Koneksi mendalam adalah representasi pengetahuan dan pemahaman. Dalam pembelajaran


connectivisme adalah pengetahuan yang bisa ditindaklanjuti. Peserta didik mengeksploitasi ikatan
lemah antara node, mengenali pola, terhubung ke dunia kecil pengetahuan individu (pembuatan
makna) dan memperluas jaringan pribadi. Oleh karena itu seperti yang ditunjukkan oleh Siemens
dan Downes, connectivisme mengasumsikan pembagian pengetahuan antara simpul-simpul
pengetahuan, yang merupakan individu atau organisasi dengan beberapa keahlian dalam bidang
tertentu, yang dapat mendorong pembelajaran.

Peserta didik tidak dapat tidak belajar, mereka belajar dalam setiap interaksi yang mereka miliki
dengan jaringan, dengan dunia. Oleh karena itu, "kegiatan yang dilakukan peserta didik ketika
mereka melakukan praktik, untuk belajar, seperti mengembangkan atau menumbuhkan diri mereka,
bersama dengan masyarakat, dengan cara (terhubung) tertentu." (Downes,

2007, paragraf enam)

Untuk alasan ini, Downes mengatakan dibutuhkan pendekatan yang berbeda dari ilmu pendidikan
tentang fenomena belajar dengan menerima konektivisme yang “(a) berusaha menggambarkan
jaringan“ sukses ”(sebagaimana diidentifikasi oleh sifat-sifatnya, yang saya cirikan sebagai
keberagaman, otonomi, keterbukaan, dan konektivitas) dan (b) berupaya menggambarkan praktik-
praktik yang mengarah pada jaringan semacam itu, baik dalam individu maupun dalam masyarakat
(yang telah saya cirikan sebagai pemodelan dan demonstrasi (pada bagian dari seorang guru) serta
praktik dan refleksi (pada bagian dari pelajar) "(Downes, 2012, p. 85)

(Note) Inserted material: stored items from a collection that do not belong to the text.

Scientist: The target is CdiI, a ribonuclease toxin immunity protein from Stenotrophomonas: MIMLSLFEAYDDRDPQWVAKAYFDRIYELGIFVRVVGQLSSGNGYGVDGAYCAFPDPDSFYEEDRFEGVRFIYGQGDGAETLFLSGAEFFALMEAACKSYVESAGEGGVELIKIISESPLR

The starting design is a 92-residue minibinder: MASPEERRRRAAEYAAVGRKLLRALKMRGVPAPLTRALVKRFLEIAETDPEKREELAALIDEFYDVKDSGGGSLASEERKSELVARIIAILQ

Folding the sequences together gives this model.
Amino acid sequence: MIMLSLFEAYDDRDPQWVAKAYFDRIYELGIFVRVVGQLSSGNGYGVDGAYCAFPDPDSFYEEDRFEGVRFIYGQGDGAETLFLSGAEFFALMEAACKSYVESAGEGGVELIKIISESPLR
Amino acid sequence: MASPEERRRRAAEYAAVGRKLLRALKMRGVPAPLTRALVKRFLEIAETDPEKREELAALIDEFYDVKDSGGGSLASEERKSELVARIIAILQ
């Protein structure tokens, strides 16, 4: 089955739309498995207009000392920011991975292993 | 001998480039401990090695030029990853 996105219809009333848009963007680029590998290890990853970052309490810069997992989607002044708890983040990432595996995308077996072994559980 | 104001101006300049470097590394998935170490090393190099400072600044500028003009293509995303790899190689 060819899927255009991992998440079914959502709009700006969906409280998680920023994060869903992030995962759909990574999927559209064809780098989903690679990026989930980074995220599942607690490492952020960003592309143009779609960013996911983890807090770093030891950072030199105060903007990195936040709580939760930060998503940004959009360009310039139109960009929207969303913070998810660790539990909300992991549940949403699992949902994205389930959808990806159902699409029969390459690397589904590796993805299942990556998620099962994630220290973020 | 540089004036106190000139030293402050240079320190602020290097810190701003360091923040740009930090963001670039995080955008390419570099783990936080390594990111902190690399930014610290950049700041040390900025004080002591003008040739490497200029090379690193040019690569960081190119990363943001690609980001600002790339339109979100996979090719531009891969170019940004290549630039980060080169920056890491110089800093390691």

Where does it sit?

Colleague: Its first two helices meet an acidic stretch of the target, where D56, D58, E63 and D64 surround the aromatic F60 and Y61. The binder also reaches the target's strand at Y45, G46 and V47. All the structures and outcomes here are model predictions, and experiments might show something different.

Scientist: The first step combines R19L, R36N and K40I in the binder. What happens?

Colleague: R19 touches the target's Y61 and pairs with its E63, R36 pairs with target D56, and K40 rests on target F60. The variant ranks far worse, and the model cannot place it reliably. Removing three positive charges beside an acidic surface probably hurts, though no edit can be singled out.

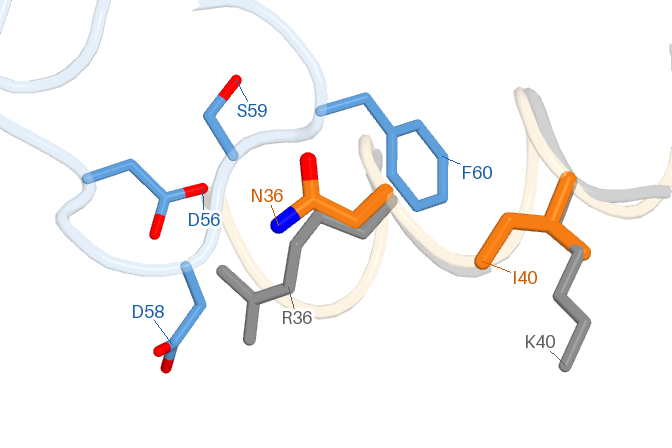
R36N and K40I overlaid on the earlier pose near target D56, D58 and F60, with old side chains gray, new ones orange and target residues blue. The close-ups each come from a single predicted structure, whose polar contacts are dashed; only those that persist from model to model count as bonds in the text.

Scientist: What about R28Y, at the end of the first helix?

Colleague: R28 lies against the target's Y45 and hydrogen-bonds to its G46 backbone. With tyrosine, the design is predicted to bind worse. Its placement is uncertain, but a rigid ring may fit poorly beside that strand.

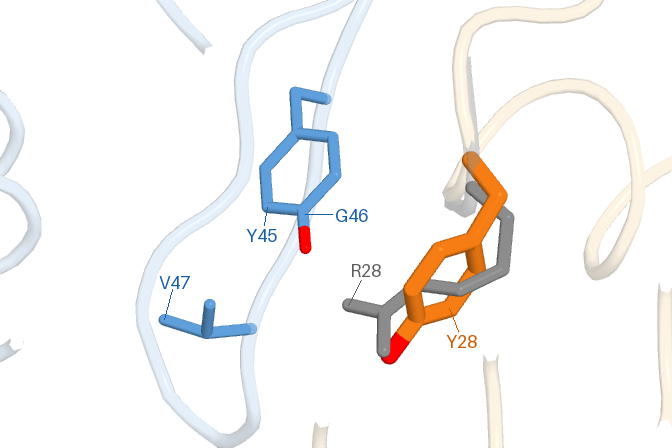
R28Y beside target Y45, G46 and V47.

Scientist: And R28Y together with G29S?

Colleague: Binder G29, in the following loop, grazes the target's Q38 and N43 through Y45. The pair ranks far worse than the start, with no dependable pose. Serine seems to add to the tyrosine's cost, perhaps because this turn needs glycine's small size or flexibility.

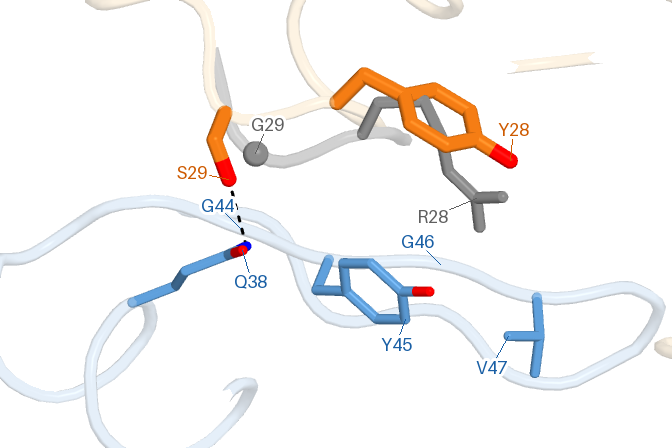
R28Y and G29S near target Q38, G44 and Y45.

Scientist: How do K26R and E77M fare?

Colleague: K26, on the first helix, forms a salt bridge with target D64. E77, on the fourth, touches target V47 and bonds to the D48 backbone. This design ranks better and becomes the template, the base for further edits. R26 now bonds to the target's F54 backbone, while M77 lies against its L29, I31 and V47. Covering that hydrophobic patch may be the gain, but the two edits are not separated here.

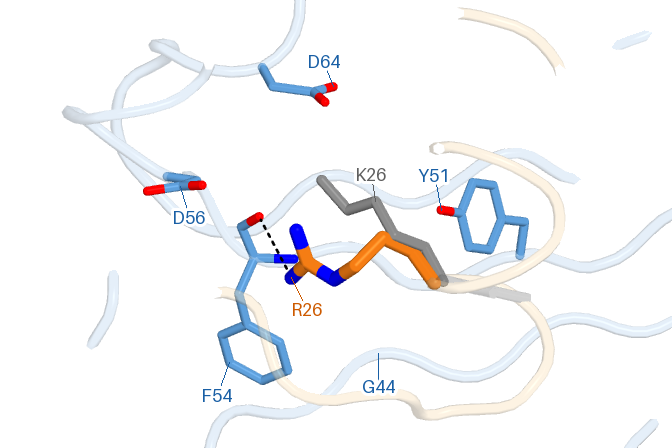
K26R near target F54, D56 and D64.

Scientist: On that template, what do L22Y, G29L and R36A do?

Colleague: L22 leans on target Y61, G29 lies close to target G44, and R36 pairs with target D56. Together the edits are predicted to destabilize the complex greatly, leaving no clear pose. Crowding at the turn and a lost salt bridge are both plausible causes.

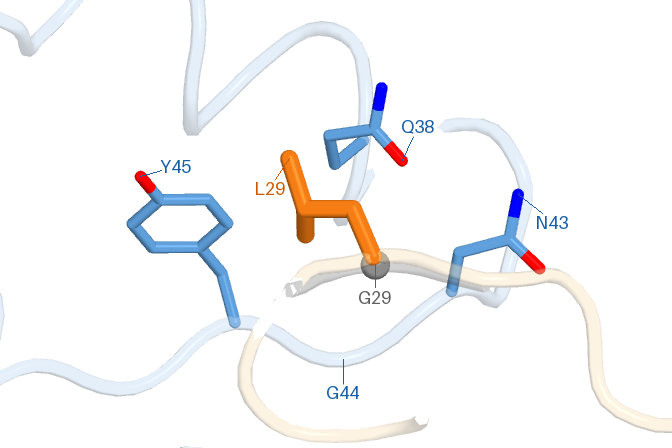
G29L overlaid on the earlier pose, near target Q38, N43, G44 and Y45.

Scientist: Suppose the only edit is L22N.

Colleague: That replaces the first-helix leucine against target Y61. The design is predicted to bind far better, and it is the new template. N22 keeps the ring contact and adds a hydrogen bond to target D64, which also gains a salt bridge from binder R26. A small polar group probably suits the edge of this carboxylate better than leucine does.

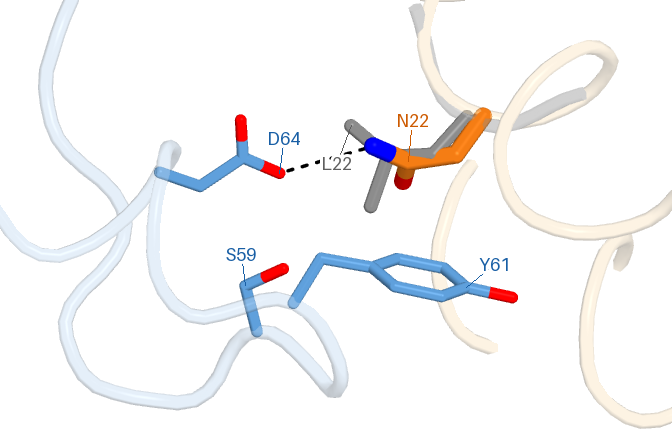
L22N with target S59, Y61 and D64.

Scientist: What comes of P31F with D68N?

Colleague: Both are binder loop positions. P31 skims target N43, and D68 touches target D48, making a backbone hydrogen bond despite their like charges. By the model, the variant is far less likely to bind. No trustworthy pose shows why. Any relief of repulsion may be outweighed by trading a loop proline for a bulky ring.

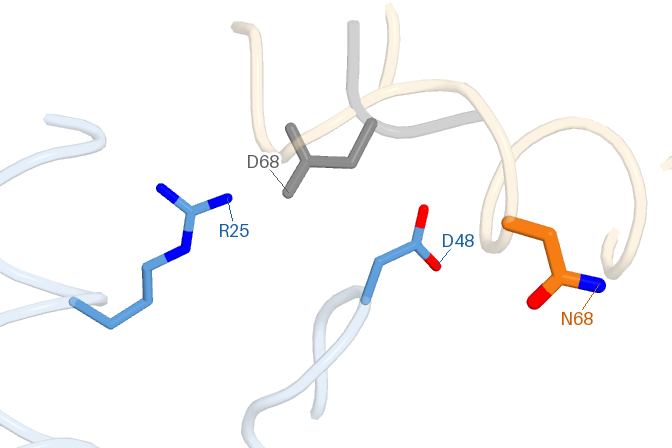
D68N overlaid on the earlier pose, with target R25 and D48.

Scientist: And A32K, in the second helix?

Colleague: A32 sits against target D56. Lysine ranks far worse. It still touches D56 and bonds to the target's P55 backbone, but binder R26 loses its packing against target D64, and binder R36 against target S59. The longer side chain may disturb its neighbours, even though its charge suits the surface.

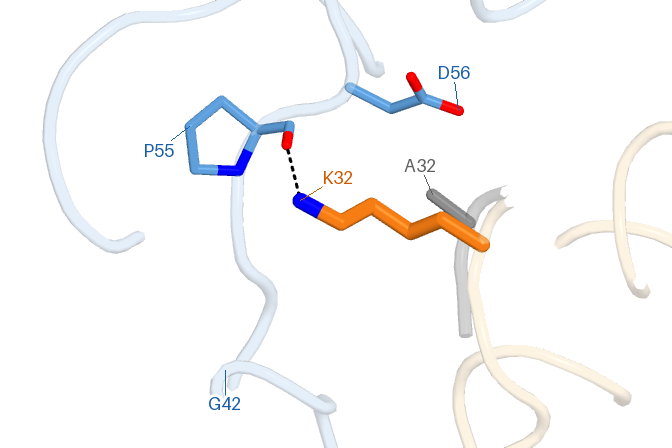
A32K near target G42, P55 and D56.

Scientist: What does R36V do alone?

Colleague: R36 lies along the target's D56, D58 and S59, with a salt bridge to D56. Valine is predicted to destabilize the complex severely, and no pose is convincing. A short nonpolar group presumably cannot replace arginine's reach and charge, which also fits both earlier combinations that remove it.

Downes (2012) mengambil untuk mengkarakterisasi keterhubungan dari tiga perspektif:


pengetahuan, pembelajaran dan masyarakat. Dia mencatat bahwa "Ketiganya dimaksudkan untuk
direpresentasikan sebagai sebuah siklus. Pengetahuan menginformasikan pembelajaran; apa yang
kita pelajari menginformasikan komunitas; dan masyarakat pada gilirannya menciptakan
pengetahuan. Dan sebaliknya: pengetahuan membangun komunitas, sementara komunitas
mendefinisikan apa yang dipelajari, dan apa yang dipelajari

menjadi pengetahuan. Ketiganya adalah aspek dari apa yang pada dasarnya fenomena yang sama,
representasi

komunikasi dan struktur yang dibuat oleh individu yang berinteraksi dan bertukar pengalaman.
Masing-masing mewakili aspek teori jaringan: yang pertama, memeriksa sifat kognitif jaringan, yang
kedua, melihat bagaimana jaringan belajar, dan yang ketiga, melacak sifat-sifat jaringan yang efektif.
Ini juga mewakili proses pembelajaran, kesimpulan dan penemuan dalam masyarakat yang ditulis
secara luas. ”(Downes, 2012, p.15)

Kembali ke Siemens dan asumsinya mengenai teori belajar connectivisme, ia mengidentifikasi


prinsip-prinsip berikut:

„• Pembelajaran dan pengetahuan terletak pada keragaman pendapat.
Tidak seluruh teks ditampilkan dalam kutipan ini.